- To do
Scan the data below for the string "Starting". Copy every line where it appears.

[[ Information supplied open ]]

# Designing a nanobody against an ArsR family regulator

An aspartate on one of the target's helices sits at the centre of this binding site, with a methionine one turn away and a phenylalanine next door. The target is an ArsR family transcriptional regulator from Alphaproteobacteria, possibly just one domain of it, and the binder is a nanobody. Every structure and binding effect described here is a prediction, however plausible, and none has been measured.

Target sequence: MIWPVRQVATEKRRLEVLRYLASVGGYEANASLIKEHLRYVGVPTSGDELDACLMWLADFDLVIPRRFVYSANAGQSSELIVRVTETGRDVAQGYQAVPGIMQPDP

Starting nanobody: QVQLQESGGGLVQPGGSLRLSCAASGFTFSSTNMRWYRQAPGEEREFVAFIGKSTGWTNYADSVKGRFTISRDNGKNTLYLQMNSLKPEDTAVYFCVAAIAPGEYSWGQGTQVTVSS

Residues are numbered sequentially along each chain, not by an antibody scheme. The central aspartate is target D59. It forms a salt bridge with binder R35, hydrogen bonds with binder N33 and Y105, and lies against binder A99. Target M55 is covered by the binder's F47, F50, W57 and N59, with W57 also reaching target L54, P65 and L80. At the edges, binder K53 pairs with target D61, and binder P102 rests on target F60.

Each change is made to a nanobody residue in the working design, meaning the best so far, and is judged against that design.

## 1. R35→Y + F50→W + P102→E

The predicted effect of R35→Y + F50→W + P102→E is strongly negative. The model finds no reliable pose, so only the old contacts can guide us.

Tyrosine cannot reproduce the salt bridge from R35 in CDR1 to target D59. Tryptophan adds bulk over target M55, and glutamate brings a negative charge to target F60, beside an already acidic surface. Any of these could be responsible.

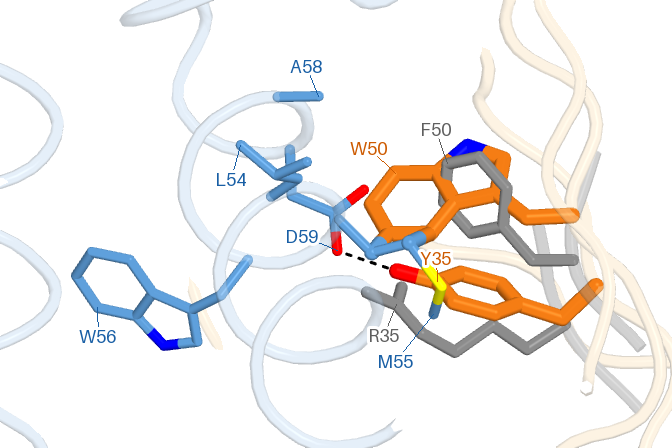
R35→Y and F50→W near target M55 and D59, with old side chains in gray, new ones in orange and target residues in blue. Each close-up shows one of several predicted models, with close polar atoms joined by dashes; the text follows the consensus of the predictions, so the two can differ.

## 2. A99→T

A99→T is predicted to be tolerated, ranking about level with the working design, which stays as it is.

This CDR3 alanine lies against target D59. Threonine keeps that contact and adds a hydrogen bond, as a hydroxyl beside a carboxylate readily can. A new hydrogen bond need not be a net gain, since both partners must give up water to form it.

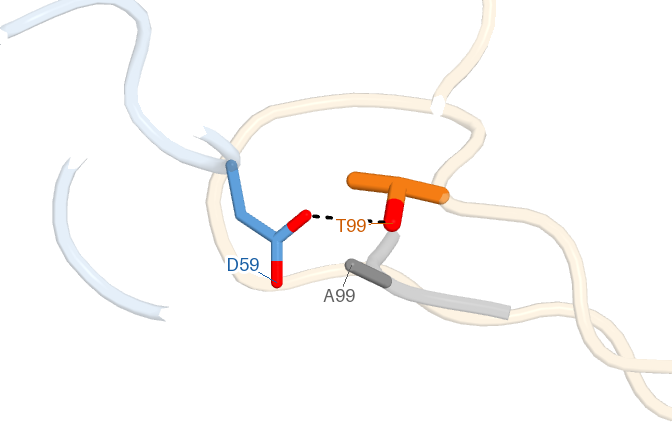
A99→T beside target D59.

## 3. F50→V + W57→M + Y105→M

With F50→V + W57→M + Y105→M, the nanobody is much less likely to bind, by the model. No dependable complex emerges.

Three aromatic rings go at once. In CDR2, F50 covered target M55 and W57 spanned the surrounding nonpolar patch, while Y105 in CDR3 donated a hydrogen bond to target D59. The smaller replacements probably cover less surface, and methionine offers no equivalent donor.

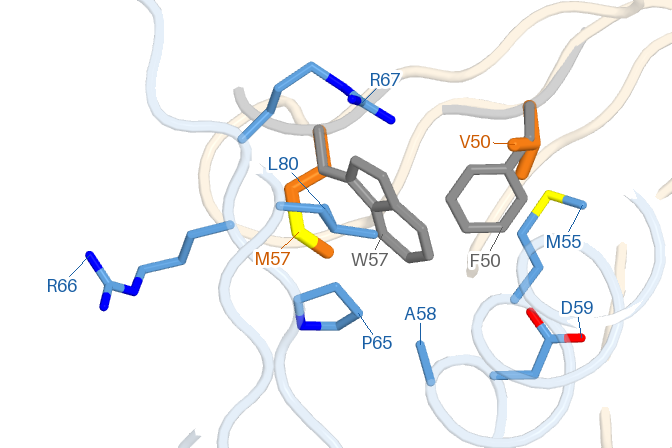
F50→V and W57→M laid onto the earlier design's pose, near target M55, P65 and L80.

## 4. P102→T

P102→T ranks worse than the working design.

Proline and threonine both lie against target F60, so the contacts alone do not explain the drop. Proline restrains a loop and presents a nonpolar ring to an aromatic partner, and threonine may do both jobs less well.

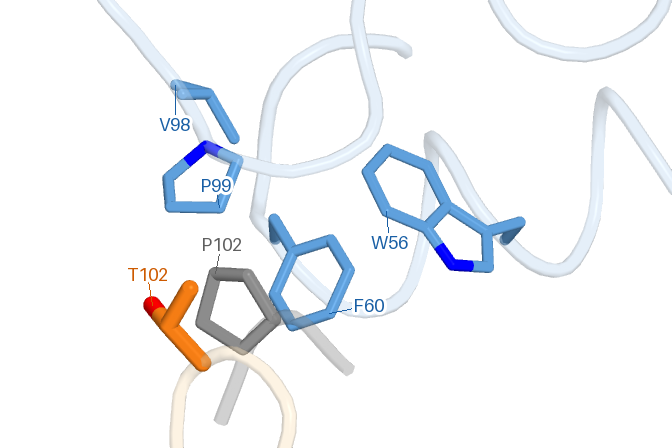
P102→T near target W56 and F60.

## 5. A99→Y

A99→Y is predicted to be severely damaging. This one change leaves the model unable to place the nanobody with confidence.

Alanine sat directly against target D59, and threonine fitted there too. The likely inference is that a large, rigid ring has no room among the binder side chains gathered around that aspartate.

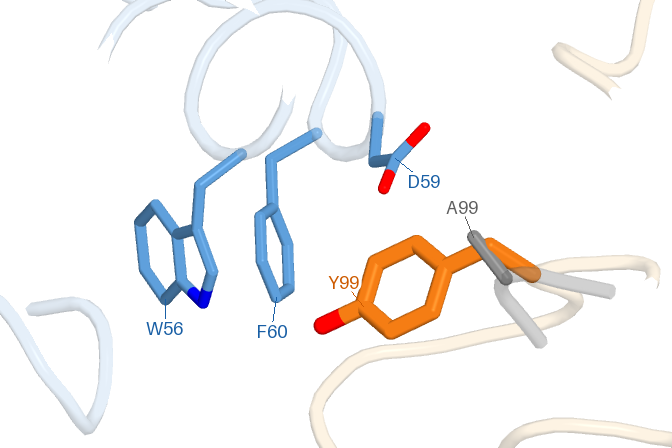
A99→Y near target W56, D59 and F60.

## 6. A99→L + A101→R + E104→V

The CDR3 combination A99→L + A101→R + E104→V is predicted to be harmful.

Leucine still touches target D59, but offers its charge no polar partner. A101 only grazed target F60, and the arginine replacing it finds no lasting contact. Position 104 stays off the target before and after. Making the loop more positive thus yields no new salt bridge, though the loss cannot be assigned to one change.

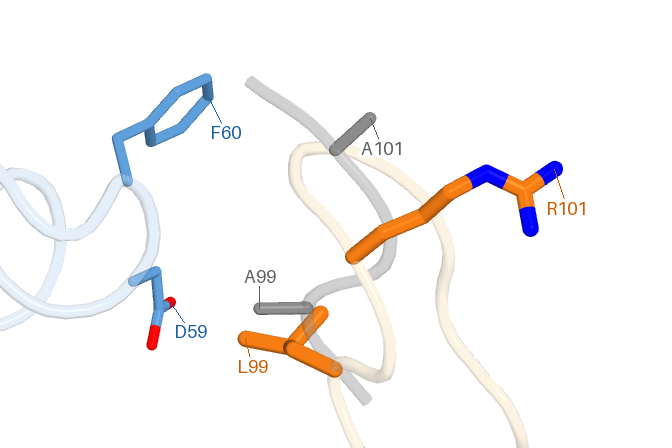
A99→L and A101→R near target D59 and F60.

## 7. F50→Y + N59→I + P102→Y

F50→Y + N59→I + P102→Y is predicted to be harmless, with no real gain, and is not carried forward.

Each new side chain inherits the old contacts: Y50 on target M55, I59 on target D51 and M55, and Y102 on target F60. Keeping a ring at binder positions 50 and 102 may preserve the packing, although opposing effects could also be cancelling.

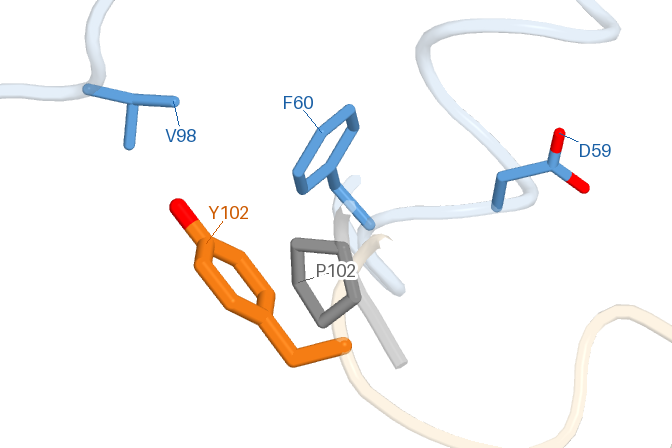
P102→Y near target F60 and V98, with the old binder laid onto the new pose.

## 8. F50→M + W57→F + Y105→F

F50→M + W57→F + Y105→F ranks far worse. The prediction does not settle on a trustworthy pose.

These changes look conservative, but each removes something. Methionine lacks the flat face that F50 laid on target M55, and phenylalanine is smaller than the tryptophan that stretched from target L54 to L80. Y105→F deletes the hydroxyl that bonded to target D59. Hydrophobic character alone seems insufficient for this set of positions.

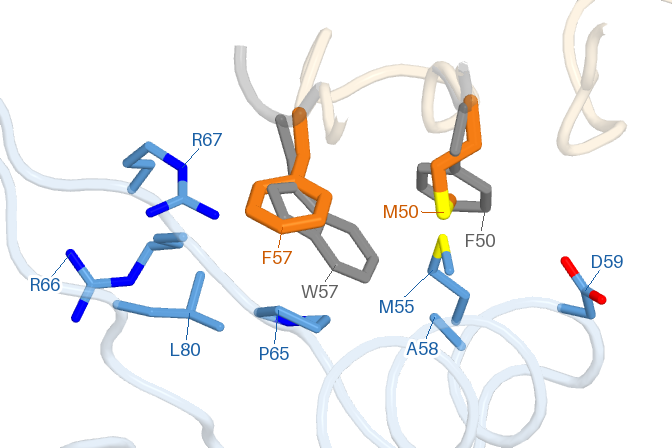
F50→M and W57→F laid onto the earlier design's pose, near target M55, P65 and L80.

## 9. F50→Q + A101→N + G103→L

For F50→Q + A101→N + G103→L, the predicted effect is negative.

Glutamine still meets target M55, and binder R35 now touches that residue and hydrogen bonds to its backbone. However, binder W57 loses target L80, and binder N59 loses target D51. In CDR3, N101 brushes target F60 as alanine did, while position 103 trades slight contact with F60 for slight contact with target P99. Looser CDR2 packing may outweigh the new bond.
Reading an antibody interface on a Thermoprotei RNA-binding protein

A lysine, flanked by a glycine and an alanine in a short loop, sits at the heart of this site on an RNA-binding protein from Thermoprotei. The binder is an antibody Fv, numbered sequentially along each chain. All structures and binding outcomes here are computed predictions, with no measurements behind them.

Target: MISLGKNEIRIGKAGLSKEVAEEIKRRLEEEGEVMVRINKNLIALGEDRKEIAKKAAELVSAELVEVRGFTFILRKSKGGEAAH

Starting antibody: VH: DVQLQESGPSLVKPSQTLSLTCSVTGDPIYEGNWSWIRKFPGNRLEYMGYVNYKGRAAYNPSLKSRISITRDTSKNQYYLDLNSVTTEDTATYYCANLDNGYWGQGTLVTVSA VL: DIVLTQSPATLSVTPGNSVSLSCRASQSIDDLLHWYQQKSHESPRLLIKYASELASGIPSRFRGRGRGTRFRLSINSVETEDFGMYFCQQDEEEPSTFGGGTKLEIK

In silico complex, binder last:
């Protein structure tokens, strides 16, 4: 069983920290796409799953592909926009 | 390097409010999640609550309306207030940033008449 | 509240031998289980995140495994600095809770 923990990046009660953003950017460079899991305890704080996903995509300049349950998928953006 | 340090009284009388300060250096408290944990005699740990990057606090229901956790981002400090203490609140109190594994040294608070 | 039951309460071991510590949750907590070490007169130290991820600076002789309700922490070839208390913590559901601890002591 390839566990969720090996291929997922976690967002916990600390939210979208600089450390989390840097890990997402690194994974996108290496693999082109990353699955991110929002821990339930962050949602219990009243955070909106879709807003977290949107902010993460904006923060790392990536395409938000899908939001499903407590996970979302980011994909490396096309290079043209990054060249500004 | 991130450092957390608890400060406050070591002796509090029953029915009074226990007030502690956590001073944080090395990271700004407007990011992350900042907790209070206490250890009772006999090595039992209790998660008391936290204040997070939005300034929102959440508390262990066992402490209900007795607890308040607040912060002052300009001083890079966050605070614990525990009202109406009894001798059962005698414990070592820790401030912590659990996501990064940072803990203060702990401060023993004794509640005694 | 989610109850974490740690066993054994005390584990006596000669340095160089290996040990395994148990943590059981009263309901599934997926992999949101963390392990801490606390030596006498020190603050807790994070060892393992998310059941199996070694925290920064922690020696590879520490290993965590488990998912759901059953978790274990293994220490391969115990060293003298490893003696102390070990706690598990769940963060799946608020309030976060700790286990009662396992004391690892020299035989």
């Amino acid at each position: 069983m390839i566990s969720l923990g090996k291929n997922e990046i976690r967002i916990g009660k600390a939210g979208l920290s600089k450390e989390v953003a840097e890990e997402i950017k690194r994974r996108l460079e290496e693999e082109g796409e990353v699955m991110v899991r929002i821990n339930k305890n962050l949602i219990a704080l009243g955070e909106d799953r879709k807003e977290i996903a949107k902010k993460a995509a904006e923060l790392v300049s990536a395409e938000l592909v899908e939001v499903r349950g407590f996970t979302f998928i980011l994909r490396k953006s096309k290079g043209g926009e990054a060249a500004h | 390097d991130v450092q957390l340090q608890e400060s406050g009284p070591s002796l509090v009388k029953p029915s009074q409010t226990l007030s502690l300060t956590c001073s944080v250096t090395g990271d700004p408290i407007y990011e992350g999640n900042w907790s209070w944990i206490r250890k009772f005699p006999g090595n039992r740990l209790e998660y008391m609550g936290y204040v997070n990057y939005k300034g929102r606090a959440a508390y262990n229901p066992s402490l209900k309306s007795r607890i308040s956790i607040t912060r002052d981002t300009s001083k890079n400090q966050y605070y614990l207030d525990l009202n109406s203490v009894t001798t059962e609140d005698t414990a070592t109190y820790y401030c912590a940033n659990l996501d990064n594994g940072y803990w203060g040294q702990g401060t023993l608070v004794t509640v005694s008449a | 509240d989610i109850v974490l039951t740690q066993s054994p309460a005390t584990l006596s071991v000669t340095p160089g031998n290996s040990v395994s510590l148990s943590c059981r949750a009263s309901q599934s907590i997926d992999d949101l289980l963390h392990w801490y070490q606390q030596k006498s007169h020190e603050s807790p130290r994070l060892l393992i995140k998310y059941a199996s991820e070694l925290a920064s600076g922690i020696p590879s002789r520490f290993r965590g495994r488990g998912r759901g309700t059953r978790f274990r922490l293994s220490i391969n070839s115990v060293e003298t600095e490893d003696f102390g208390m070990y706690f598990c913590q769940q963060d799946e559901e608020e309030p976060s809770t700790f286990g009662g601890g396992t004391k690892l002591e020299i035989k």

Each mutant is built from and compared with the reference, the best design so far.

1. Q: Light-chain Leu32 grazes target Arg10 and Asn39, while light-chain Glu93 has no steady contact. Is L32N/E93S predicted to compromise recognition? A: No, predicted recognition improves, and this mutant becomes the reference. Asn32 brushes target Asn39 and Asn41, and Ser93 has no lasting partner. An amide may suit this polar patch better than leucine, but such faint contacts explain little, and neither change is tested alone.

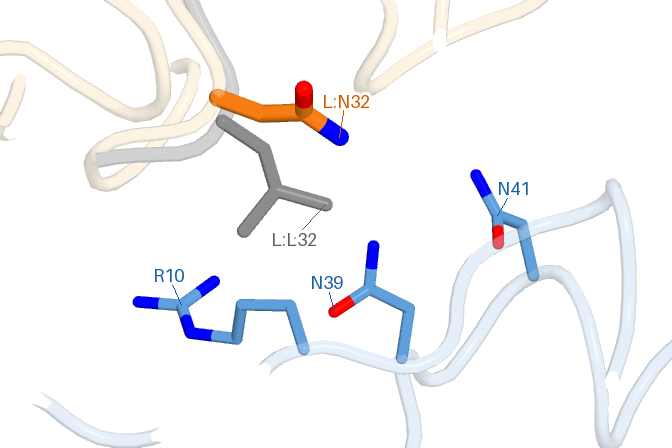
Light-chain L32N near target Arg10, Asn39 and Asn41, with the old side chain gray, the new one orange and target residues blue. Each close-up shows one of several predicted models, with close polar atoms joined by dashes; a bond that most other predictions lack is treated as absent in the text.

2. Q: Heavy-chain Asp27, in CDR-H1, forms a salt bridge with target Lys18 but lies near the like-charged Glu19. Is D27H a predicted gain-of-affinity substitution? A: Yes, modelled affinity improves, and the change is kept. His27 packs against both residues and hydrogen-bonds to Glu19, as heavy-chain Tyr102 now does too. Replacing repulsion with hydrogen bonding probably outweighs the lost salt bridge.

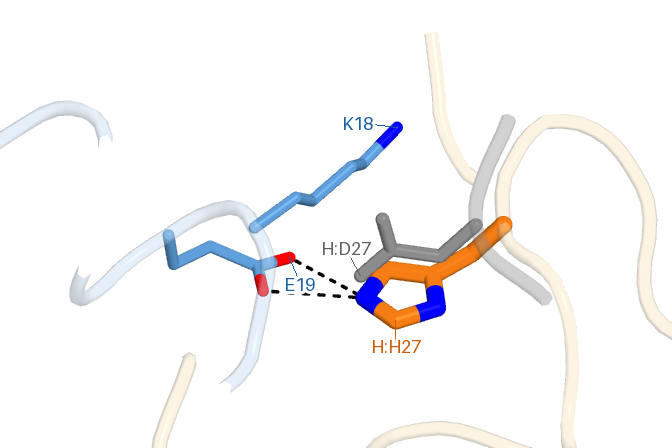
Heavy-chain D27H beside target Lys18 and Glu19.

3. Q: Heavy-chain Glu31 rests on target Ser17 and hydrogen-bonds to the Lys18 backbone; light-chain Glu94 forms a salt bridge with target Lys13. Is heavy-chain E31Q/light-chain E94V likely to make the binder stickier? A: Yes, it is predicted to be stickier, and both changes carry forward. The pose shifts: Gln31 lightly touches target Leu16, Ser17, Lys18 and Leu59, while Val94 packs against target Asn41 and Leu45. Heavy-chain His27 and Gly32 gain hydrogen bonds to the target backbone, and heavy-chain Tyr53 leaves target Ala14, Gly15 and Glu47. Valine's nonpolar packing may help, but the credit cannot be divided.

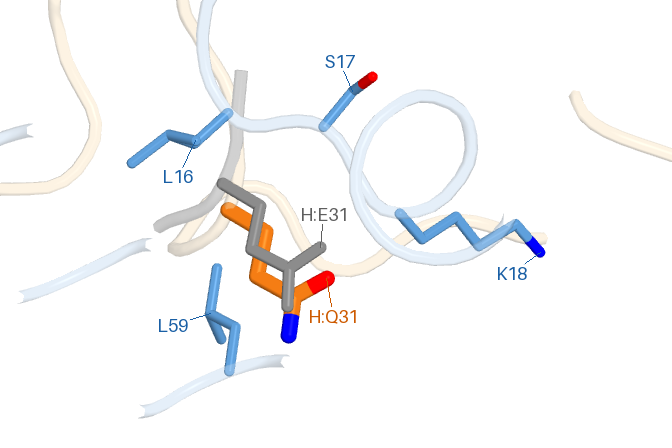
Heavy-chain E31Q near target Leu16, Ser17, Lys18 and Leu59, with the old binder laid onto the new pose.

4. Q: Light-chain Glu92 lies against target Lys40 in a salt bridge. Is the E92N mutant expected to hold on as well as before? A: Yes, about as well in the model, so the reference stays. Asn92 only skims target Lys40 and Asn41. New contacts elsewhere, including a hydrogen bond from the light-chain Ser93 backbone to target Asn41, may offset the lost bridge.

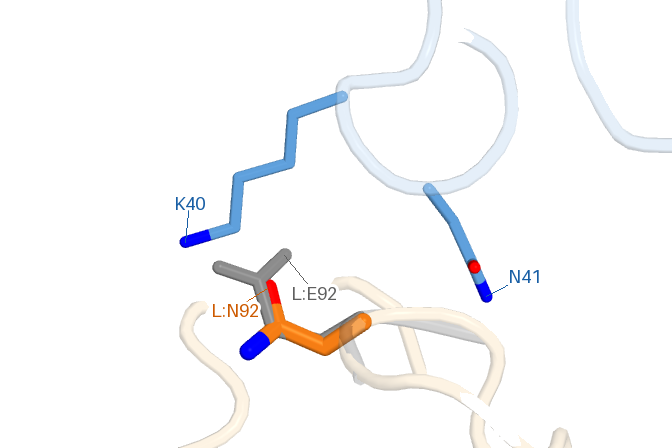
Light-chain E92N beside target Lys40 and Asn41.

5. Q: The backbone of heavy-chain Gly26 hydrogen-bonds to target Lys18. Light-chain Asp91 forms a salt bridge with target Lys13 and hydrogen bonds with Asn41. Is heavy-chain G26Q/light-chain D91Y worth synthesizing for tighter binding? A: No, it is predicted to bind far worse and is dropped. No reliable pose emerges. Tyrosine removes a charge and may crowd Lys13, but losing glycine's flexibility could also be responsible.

[[ Information supplied closed ]]

- Expected output
Starting nanobody: QVQLQESGGGLVQPGGSLRLSCAASGFTFSSTNMRWYRQAPGEEREFVAFIGKSTGWTNYADSVKGRFTISRDNGKNTLYLQMNSLKPEDTAVYFCVAAIAPGEYSWGQGTQVTVSS
Starting antibody: VH: DVQLQESGPSLVKPSQTLSLTCSVTGDPIYEGNWSWIRKFPGNRLEYMGYVNYKGRAAYNPSLKSRISITRDTSKNQYYLDLNSVTTEDTATYYCANLDNGYWGQGTLVTVSA VL: DIVLTQSPATLSVTPGNSVSLSCRASQSIDDLLHWYQQKSHESPRLLIKYASELASGIPSRFRGRGRGTRFRLSINSVETEDFGMYFCQQDEEEPSTFGGGTKLEIK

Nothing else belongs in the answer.